**Exercise brief**
Retype, word for word, each line between the lines holding "# A nanobody" and "16, 4: 498992795991979530921020954030909420", inclusive, and leave the rest of the data alone.

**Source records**
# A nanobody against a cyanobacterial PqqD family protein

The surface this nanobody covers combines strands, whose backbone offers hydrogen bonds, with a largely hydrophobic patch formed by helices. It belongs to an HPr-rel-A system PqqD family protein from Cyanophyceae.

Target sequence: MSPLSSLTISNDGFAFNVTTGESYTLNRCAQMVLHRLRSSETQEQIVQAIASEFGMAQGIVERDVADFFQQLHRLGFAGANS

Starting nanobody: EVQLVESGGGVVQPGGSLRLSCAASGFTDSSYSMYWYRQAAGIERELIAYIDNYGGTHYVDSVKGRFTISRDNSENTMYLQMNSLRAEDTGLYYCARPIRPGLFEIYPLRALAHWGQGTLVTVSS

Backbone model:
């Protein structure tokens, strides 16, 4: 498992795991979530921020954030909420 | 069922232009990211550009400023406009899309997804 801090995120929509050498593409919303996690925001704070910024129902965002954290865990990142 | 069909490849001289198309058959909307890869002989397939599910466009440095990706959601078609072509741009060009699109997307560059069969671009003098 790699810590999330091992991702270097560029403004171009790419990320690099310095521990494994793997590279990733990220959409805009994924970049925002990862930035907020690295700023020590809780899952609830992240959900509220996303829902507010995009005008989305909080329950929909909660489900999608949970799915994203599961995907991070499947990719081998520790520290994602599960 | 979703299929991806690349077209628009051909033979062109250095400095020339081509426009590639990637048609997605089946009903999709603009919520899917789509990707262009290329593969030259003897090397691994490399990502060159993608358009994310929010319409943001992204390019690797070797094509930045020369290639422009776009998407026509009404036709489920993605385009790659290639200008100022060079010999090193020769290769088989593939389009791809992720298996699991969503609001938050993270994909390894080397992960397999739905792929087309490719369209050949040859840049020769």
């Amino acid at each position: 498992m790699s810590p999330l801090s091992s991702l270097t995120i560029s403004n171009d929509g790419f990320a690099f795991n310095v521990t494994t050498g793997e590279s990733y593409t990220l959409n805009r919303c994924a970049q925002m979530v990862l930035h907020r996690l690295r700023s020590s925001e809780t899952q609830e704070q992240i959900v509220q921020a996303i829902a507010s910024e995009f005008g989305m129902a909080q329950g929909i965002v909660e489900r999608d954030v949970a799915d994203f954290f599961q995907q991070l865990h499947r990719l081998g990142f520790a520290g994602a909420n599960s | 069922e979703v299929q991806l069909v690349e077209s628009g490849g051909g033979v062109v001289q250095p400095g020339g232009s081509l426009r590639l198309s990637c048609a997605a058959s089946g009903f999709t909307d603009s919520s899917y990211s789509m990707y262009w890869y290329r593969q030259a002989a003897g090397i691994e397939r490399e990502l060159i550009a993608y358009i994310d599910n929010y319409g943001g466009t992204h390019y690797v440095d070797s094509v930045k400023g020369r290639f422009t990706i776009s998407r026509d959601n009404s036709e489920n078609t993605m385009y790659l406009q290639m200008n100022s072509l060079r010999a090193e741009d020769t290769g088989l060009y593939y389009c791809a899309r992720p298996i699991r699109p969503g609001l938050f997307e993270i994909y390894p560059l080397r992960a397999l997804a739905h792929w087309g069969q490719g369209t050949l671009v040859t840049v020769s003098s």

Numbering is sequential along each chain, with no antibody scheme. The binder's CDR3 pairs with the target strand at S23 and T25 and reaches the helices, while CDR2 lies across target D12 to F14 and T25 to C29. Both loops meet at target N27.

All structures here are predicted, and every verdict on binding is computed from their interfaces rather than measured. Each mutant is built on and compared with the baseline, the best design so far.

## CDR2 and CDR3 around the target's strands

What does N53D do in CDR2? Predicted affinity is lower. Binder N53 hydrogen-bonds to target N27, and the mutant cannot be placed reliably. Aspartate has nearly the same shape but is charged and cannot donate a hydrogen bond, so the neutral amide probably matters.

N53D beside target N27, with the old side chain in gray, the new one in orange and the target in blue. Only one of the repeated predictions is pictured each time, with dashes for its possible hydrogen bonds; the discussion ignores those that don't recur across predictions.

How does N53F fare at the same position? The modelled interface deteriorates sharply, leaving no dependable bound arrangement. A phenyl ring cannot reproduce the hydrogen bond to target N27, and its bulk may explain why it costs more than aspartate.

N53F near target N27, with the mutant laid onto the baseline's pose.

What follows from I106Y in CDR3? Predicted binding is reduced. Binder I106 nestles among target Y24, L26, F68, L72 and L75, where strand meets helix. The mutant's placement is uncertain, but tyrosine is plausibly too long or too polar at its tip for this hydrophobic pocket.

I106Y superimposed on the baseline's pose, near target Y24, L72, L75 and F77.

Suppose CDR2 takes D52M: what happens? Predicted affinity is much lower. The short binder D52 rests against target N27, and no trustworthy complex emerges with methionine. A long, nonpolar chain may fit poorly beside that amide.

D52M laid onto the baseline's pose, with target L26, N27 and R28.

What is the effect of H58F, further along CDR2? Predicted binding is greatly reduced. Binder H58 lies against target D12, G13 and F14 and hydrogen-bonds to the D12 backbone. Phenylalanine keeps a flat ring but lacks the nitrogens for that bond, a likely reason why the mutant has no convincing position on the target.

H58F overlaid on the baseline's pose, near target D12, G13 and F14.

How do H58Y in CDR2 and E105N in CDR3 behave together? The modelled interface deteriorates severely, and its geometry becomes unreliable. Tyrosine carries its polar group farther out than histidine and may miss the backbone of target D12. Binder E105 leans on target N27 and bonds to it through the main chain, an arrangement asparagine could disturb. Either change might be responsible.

==

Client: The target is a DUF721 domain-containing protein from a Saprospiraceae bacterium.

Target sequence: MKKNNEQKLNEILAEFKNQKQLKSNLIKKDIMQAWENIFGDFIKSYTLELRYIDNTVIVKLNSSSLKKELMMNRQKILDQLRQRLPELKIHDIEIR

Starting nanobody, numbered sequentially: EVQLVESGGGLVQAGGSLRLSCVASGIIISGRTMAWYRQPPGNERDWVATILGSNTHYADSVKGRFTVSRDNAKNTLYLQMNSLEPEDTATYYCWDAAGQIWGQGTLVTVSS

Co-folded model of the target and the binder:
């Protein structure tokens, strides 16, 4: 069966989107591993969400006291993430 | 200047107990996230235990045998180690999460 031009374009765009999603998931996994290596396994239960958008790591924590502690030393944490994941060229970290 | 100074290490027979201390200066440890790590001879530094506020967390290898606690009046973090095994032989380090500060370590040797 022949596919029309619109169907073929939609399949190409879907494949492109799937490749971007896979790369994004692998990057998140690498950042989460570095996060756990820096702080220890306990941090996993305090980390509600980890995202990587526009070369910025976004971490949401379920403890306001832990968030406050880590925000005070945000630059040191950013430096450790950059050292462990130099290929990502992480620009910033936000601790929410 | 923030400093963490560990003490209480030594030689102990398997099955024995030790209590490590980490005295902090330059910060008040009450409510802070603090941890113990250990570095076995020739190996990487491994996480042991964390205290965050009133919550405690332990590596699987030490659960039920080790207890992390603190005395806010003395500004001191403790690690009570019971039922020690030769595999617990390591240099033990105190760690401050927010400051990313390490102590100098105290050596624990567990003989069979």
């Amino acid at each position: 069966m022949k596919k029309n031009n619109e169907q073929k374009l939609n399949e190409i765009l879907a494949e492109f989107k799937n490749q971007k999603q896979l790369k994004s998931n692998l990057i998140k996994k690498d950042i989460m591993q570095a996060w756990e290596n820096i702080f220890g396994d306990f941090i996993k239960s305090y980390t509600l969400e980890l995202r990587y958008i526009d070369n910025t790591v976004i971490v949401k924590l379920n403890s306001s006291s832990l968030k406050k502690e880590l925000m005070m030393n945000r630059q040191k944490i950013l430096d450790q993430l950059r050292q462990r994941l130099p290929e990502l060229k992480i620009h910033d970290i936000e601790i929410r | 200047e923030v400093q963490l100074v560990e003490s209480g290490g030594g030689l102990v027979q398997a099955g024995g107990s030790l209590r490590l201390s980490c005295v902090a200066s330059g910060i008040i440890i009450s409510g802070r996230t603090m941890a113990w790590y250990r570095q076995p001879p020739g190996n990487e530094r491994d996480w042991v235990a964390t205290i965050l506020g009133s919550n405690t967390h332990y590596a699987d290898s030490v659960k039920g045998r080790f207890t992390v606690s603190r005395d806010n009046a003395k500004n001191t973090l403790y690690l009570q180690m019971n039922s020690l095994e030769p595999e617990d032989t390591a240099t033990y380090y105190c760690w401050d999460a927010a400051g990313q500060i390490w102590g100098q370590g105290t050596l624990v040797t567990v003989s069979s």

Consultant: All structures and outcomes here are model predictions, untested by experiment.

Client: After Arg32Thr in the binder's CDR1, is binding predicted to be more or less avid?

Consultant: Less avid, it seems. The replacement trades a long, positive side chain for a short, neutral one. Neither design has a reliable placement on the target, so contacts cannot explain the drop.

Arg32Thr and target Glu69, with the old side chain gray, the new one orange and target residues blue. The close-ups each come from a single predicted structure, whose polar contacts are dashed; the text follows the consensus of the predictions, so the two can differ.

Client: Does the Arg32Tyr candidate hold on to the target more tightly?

**Written reply**
# A nanobody against a cyanobacterial PqqD family protein

The surface this nanobody covers combines strands, whose backbone offers hydrogen bonds, with a largely hydrophobic patch formed by helices. It belongs to an HPr-rel-A system PqqD family protein from Cyanophyceae.

Target sequence: MSPLSSLTISNDGFAFNVTTGESYTLNRCAQMVLHRLRSSETQEQIVQAIASEFGMAQGIVERDVADFFQQLHRLGFAGANS

Starting nanobody: EVQLVESGGGVVQPGGSLRLSCAASGFTDSSYSMYWYRQAAGIERELIAYIDNYGGTHYVDSVKGRFTISRDNSENTMYLQMNSLRAEDTGLYYCARPIRPGLFEIYPLRALAHWGQGTLVTVSS

Backbone model:
């Protein structure tokens, strides 16, 4: 498992795991979530921020954030909420 | 069922232009990211550009400023406009899309997804 801090995120929509050498593409919303996690925001704070910024129902965002954290865990990142 | 069909490849001289198309058959909307890869002989397939599910466009440095990706959601078609072509741009060009699109997307560059069969671009003098 790699810590999330091992991702270097560029403004171009790419990320690099310095521990494994793997590279990733990220959409805009994924970049925002990862930035907020690295700023020590809780899952609830992240959900509220996303829902507010995009005008989305909080329950929909909660489900999608949970799915994203599961995907991070499947990719081998520790520290994602599960 | 979703299929991806690349077209628009051909033979062109250095400095020339081509426009590639990637048609997605089946009903999709603009919520899917789509990707262009290329593969030259003897090397691994490399990502060159993608358009994310929010319409943001992204390019690797070797094509930045020369290639422009776009998407026509009404036709489920993605385009790659290639200008100022060079010999090193020769290769088989593939389009791809992720298996699991969503609001938050993270994909390894080397992960397999739905792929087309490719369209050949040859840049020769």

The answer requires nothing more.